(Entries taken from a collection)
"""

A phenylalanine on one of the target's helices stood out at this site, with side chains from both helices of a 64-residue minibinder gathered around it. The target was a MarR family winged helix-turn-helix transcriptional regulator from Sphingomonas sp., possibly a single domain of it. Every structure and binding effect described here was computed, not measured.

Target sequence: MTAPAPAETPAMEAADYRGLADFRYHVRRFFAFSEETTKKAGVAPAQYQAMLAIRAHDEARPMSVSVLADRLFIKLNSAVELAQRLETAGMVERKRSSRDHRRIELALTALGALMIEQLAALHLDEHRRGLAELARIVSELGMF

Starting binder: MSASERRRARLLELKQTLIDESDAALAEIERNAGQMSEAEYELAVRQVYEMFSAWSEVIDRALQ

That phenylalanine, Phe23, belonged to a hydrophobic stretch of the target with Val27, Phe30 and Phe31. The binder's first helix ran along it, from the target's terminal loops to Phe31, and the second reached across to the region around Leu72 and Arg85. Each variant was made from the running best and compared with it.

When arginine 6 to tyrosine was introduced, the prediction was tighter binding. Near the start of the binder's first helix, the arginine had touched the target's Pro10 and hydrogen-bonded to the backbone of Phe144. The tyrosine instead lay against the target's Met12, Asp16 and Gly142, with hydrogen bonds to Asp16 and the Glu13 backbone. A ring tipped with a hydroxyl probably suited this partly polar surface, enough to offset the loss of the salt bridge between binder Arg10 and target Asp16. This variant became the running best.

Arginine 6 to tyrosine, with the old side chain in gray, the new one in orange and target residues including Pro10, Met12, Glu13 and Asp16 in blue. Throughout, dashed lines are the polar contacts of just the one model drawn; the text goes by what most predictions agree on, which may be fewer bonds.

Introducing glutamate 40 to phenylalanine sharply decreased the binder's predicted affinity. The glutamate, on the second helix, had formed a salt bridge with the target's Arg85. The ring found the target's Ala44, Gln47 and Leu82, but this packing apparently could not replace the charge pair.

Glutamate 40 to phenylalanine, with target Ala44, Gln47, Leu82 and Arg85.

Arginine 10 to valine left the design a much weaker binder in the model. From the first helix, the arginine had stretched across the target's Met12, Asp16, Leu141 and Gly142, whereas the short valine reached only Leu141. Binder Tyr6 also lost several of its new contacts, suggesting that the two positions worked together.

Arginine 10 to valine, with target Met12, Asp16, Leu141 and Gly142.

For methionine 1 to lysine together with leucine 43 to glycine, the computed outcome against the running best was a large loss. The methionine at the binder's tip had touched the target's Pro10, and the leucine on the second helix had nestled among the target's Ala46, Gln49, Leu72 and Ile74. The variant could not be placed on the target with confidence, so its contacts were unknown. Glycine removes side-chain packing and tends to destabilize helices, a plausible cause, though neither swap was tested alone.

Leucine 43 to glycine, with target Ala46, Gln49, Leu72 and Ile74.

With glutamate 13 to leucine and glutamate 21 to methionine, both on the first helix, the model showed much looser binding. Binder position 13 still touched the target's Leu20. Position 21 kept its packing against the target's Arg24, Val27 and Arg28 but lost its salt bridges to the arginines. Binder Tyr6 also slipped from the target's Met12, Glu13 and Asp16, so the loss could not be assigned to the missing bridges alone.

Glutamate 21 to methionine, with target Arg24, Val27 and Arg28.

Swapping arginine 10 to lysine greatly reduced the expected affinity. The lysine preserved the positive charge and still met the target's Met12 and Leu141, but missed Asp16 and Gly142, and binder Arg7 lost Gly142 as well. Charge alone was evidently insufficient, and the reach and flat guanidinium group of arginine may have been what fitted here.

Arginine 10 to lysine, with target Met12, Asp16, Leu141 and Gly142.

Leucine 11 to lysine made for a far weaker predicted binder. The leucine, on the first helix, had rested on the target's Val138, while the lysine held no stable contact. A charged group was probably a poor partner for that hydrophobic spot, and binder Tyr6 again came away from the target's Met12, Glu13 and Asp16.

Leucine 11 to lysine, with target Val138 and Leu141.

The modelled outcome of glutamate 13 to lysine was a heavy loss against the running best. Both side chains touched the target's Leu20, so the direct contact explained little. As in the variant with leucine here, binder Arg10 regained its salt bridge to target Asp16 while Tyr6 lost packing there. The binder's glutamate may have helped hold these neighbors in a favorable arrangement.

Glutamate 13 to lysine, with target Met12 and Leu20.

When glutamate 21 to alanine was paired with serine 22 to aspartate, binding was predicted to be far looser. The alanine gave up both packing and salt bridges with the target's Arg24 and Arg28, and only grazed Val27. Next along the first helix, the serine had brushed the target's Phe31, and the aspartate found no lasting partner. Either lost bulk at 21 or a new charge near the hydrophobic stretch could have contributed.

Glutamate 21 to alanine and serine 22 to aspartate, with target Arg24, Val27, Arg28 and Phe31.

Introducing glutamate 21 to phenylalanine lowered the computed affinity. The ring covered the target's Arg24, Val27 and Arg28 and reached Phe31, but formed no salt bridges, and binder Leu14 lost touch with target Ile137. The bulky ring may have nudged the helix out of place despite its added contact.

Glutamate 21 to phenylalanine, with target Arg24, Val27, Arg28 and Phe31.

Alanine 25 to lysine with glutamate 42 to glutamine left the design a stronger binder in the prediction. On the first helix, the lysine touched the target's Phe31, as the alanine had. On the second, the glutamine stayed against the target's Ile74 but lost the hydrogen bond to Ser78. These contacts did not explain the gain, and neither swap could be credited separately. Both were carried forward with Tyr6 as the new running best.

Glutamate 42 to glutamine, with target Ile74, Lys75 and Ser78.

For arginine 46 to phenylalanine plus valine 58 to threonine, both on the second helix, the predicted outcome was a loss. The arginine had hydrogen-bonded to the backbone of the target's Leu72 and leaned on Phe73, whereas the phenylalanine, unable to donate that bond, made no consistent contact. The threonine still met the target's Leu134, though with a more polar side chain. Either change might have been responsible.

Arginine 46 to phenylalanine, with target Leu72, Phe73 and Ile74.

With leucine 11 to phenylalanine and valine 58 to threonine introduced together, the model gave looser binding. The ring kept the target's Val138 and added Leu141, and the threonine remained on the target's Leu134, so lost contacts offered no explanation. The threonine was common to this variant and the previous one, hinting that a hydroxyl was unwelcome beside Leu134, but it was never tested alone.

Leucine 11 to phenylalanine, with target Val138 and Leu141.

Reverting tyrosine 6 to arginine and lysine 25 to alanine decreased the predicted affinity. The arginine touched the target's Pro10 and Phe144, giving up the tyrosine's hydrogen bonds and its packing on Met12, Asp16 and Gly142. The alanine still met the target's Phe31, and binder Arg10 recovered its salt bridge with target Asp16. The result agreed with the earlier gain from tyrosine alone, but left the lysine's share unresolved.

"""
"""

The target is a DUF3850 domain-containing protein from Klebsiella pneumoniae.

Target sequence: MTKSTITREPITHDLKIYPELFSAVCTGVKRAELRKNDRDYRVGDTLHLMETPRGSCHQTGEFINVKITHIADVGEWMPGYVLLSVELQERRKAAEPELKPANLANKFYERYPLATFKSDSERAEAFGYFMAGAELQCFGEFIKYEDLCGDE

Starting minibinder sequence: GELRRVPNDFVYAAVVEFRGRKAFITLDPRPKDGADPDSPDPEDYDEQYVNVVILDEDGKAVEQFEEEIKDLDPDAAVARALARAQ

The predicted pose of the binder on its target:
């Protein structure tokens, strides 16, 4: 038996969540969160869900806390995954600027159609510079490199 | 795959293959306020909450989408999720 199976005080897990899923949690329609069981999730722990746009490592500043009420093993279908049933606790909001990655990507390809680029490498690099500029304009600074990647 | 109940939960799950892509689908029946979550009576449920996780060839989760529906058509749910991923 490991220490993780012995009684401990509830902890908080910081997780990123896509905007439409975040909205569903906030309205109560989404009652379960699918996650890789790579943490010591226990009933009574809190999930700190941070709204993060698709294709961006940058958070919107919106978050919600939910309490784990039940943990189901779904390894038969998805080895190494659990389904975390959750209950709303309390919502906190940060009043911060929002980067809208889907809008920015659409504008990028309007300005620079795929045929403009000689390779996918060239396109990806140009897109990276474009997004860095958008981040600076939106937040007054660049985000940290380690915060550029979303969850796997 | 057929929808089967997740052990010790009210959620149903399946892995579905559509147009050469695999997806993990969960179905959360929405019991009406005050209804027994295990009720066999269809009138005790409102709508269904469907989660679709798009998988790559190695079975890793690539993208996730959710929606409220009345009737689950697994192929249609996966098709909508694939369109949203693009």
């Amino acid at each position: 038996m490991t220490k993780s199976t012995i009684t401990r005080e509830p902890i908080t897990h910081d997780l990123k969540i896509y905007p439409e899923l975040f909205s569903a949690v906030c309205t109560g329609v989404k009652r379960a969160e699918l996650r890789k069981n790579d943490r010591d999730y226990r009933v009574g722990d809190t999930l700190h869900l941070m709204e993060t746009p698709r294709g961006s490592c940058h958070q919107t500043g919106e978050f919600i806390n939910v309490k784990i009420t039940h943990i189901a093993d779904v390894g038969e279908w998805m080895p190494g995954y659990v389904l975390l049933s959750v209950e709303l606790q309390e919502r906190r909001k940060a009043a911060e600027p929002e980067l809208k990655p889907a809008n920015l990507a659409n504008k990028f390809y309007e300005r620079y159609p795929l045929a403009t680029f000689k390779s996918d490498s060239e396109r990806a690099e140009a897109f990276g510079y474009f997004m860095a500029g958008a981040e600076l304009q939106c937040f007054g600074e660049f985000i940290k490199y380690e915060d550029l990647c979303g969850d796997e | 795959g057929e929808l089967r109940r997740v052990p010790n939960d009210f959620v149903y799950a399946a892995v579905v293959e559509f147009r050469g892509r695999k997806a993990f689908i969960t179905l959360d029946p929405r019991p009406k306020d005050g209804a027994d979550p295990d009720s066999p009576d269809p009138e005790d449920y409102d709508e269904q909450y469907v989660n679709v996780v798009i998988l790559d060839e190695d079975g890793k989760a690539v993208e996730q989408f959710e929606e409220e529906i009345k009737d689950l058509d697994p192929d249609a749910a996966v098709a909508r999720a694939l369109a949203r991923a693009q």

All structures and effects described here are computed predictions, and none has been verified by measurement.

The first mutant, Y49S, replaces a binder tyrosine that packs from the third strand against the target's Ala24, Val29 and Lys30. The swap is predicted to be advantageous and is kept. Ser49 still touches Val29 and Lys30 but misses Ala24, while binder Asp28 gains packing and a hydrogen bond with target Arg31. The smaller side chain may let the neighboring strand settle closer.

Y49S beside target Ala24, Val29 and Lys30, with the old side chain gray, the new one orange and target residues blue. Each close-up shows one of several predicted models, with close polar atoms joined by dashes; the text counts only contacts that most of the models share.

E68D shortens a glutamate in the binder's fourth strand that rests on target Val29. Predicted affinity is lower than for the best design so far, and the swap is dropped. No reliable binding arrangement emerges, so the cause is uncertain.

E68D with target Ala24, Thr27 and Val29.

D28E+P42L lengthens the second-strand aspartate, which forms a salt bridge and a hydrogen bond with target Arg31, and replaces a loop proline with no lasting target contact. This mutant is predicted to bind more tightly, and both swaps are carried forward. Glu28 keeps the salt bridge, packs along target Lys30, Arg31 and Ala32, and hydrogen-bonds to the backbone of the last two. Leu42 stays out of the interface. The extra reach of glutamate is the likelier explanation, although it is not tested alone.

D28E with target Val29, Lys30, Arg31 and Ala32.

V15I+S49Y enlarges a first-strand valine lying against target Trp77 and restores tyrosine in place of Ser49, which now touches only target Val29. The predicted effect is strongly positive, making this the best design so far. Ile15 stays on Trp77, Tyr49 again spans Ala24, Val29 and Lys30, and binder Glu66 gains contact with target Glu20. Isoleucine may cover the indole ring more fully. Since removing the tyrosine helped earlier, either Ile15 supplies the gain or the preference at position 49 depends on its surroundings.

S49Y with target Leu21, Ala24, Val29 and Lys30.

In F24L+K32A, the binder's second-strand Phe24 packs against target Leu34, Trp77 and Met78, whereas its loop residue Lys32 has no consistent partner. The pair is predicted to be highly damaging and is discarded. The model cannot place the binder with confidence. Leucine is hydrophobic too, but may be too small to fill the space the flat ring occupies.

"""

ABOUT THIS EXERCISE: Reproduce, character for character, only the lines of the preceding data that start at the line with "Introducing glutamate 40" and end at the line with "Arginine 10 to valine, with", both included.

RESPONSE BOX:
Introducing glutamate 40 to phenylalanine sharply decreased the binder's predicted affinity. The glutamate, on the second helix, had formed a salt bridge with the target's Arg85. The ring found the target's Ala44, Gln47 and Leu82, but this packing apparently could not replace the charge pair.

Glutamate 40 to phenylalanine, with target Ala44, Gln47, Leu82 and Arg85.

Arginine 10 to valine left the design a much weaker binder in the model. From the first helix, the arginine had stretched across the target's Met12, Asp16, Leu141 and Gly142, whereas the short valine reached only Leu141. Binder Tyr6 also lost several of its new contacts, suggesting that the two positions worked together.

Arginine 10 to valine, with target Met12, Asp16, Leu141 and Gly142.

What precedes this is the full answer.